Despite the strong links between high dietary salt intake and disease, surprisingly little is known about the regulation of human salt taste in health and disease. Several diseases, including chronic kidney disease (CKD), are characterized by impaired salt taste and therefore result in an undesirable high dietary salt intake. Human salt taste is mediated by the epithelial sodium channel (ENaC), but its regulation in taste buds is poorly understood. From its regulation in the kidney, it is known that ENaC can be activated by proteolytic cleavage. Recently it was shown that the salivary proteome of salt-sensitive subjects is enriched with proteases, whereas salt-resistant subjects had more protease inhibitors.

We assessed the salt detection threshold (SDT), the lowest detectable concentration, in CKD patients and controls, collected saliva and analysed the salivary content. Our results confirmed that on average CKD patients have a higher SDT than controls. Similarly, higher age correlates with higher SDT. Next, we aim to explore the relationship between salt taste sensitivity and salivary content, e.g. electrolytes and proteome, and to identify any differences related to kidney disease. The saliva of the patients showed increased mean pH, osmolality, and [Cl-], and reduced [Ca2+]. Analysis of the proteomes is currently ongoing.

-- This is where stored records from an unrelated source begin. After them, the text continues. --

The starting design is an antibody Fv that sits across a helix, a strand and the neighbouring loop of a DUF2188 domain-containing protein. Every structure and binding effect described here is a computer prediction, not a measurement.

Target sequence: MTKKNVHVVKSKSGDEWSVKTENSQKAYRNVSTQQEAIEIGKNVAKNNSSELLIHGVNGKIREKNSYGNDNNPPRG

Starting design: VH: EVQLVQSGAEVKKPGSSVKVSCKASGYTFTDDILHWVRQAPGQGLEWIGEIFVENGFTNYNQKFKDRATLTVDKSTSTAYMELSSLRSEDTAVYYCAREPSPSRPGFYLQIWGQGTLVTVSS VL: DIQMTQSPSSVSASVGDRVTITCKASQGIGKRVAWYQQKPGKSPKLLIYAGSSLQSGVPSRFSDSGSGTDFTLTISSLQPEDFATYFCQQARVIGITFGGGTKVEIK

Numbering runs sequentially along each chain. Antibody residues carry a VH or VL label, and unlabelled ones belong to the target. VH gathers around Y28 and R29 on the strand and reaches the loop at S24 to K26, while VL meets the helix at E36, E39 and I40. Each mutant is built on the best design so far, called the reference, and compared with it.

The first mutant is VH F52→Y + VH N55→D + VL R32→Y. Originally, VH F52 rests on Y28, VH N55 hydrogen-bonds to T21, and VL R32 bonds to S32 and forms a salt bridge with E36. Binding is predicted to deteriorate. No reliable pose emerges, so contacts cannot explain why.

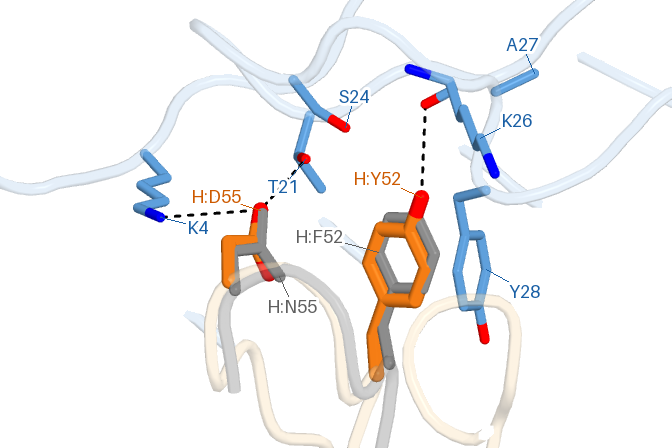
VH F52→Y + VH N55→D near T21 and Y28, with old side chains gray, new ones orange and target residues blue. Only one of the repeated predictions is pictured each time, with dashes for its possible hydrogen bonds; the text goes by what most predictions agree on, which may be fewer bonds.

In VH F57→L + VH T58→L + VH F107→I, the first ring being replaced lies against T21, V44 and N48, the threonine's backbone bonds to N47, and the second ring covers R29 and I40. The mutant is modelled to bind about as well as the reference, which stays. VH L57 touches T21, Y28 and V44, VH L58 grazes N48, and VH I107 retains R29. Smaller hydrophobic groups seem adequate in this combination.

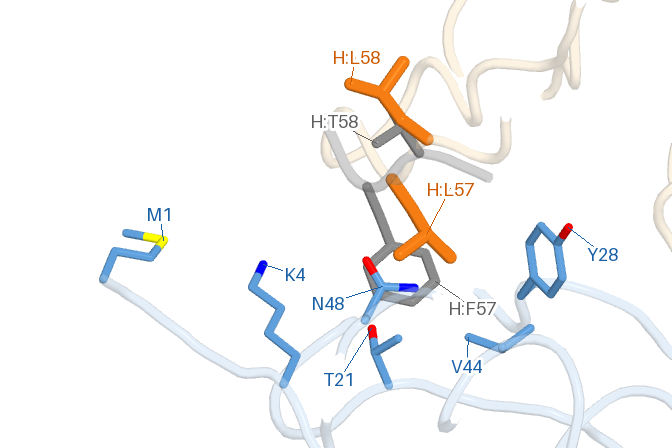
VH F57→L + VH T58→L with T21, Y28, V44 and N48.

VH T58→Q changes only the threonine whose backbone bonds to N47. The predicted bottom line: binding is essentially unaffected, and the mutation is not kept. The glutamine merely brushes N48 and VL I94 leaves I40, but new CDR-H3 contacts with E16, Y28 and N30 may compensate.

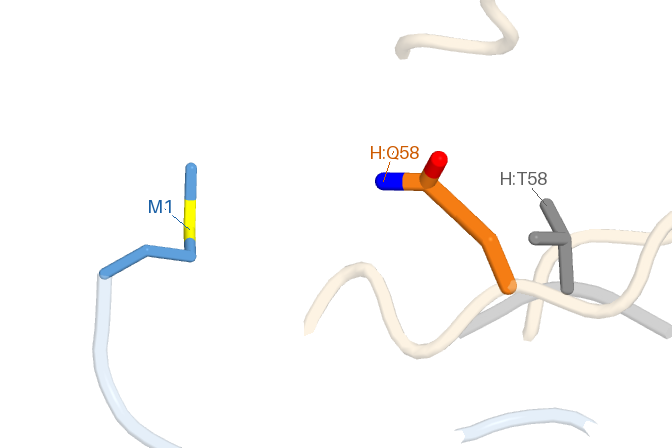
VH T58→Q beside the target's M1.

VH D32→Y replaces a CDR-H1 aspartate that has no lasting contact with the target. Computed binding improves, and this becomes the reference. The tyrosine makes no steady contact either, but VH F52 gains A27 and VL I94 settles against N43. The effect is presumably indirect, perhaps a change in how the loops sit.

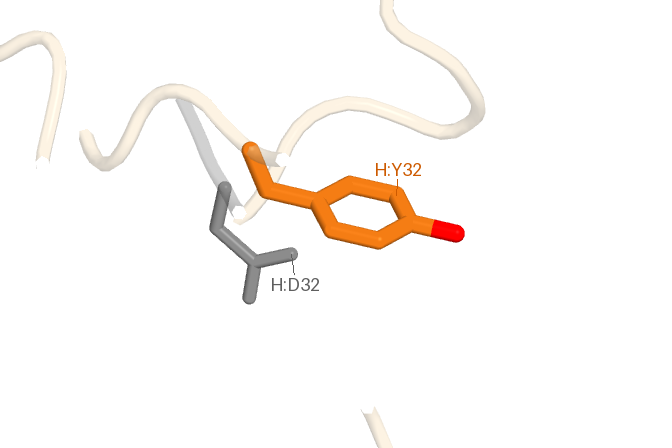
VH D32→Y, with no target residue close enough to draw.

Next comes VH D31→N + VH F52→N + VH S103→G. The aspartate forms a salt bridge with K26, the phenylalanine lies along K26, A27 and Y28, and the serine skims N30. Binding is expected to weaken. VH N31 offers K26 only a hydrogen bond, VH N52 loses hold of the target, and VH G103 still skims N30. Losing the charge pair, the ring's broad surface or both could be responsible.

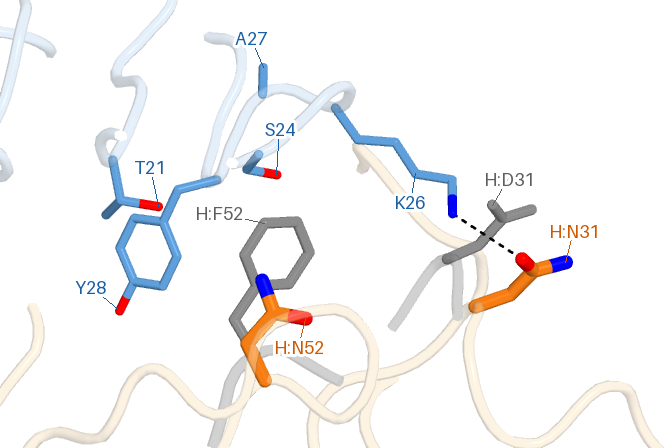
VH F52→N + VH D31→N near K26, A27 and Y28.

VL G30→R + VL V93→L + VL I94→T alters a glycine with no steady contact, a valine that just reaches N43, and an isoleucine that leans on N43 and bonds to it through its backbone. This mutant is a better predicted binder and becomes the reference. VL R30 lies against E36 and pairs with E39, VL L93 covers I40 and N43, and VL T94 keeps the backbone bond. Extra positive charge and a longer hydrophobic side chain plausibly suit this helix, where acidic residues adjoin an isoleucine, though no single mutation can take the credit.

In a subsequent phase, we will analyse whether proteins whose abundance in salivary proteomes correlates with salt sensitivity contribute to ENaC activity. Based on knowledge of regulation of ENaC activity, we will first focus on proteases and protease inhibitors. For these analyses we have created two human ENaC expressing models, Xenopus oocytes and Caenorhabditis elegans. We will incubate these models with proteins enriched in saliva and measure regulation of ENaC by measuring currents or behaviour, respectively. We expect that our analyses will provide a new paradigm for human salt taste with possibilities for intervention.